KETUA Wahana Lingkungan Hidup Indonesia (Walhi) Jabar Dadan Ramdan menyebutkan pihaknya mencatat ada 253 berbagai di Jawa Barat selama 2018.
”Dari mulai tanah longsor, angin puting beliung, dan juga gerakan tanah yang terjadi sepanjang tahun 2018 kemarin,” ungkap Dadan dalam siaran persnya, kemarin (2/1).
Dadan mengatakan, dari 253 bencana yang terjadi di Jawa Barat, sedikitnya ada 90 orang korban yang terkena dampak dari bencana yang dialami.

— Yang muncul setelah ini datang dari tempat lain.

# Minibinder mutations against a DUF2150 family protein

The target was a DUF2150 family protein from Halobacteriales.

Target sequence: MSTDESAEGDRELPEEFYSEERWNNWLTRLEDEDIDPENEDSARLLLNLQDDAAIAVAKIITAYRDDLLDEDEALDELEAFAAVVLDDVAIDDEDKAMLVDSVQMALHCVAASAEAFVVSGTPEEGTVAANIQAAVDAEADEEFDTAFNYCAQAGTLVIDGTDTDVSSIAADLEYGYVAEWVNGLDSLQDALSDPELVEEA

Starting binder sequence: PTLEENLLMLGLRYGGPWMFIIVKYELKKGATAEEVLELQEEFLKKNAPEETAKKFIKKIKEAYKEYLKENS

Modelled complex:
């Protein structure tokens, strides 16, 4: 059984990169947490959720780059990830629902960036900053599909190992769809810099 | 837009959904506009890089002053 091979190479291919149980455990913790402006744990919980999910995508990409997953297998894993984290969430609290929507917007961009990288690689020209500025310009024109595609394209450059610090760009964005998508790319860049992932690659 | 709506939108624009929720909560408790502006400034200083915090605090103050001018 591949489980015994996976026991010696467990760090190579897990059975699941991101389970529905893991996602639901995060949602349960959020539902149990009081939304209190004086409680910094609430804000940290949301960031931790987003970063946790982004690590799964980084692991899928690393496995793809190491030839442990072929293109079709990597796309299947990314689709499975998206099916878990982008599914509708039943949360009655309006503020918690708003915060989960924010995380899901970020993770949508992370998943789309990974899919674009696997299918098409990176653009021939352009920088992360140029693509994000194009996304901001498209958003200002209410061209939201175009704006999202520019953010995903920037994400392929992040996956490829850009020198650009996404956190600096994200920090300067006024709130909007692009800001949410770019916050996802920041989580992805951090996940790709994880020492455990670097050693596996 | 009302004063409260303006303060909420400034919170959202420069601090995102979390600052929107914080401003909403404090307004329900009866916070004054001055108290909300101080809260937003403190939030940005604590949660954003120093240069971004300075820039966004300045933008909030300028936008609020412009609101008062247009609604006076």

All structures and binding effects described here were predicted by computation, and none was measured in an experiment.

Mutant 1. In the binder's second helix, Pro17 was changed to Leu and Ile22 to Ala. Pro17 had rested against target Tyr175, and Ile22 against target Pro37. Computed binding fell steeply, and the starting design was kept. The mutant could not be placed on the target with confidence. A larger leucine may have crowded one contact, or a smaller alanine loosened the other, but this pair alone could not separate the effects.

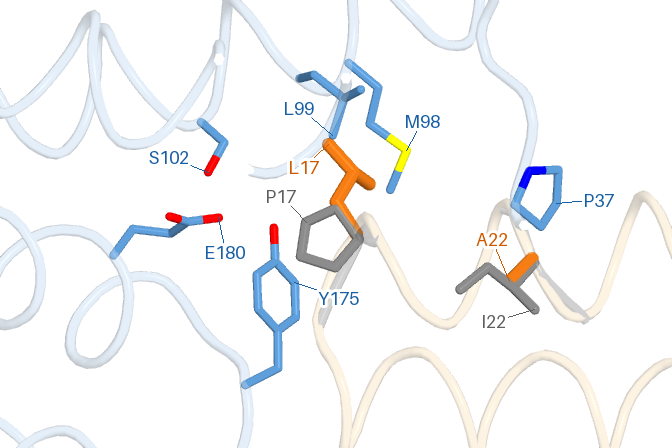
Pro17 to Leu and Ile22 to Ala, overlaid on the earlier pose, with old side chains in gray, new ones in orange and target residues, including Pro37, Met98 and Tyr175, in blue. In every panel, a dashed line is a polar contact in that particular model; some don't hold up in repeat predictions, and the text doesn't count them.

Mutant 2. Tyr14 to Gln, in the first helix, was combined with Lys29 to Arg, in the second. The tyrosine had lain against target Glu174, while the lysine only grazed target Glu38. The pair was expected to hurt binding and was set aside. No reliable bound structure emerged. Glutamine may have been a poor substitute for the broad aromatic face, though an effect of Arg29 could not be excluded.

”Ada sekitar 90 orang korban, termasuk korban tanah longsor yang terjadi kemarin di Sukabumi, dan yang paling banyak terjadi adalah tanah longsor,” kata Dadan.
Penyebab terjadinya tanah longsor kata Dadan, karena secara topografi wilayah Jabar itu didominasi oleh pegunungan dan perbukitan. Begitupun dengan kondisi tanah yang sangat lentur bisa dengan mudah terjadi erosi dan menyebabkan tanah longsor.
”Ditambah budaya atau adat membangun pemukiman di dataran tinggi, ini kita relatif sulit menghilangkan budaya masyarakat, karena mereka tak lepas dari gunung dan air,” jelasnya.
Selain itu, Walhi juga meminta pemerintah provinsi dan kabupaten / kota, untuk meminimalkan risiko bencana yang terjadi di Jawa Barat.
Meskipun sebut dia, Jawa Barat yang memiliki topografi wilayah yang bisa kapan saja mengundang bencana, akan tetapi hal tersebut bisa diminimalisir dengan berbagai upaya mitigasi.
”Pemerintah dan semua pihak harus membangun kesiapsiagaan warga di musim penghujan. Dengan edukasi, sosialisasi pelatihan mitigasi bencana untuk meminimalkan resiko. Sehingga warga juga bersemangat untuk menjaga keselamatannya,” kata Dadan.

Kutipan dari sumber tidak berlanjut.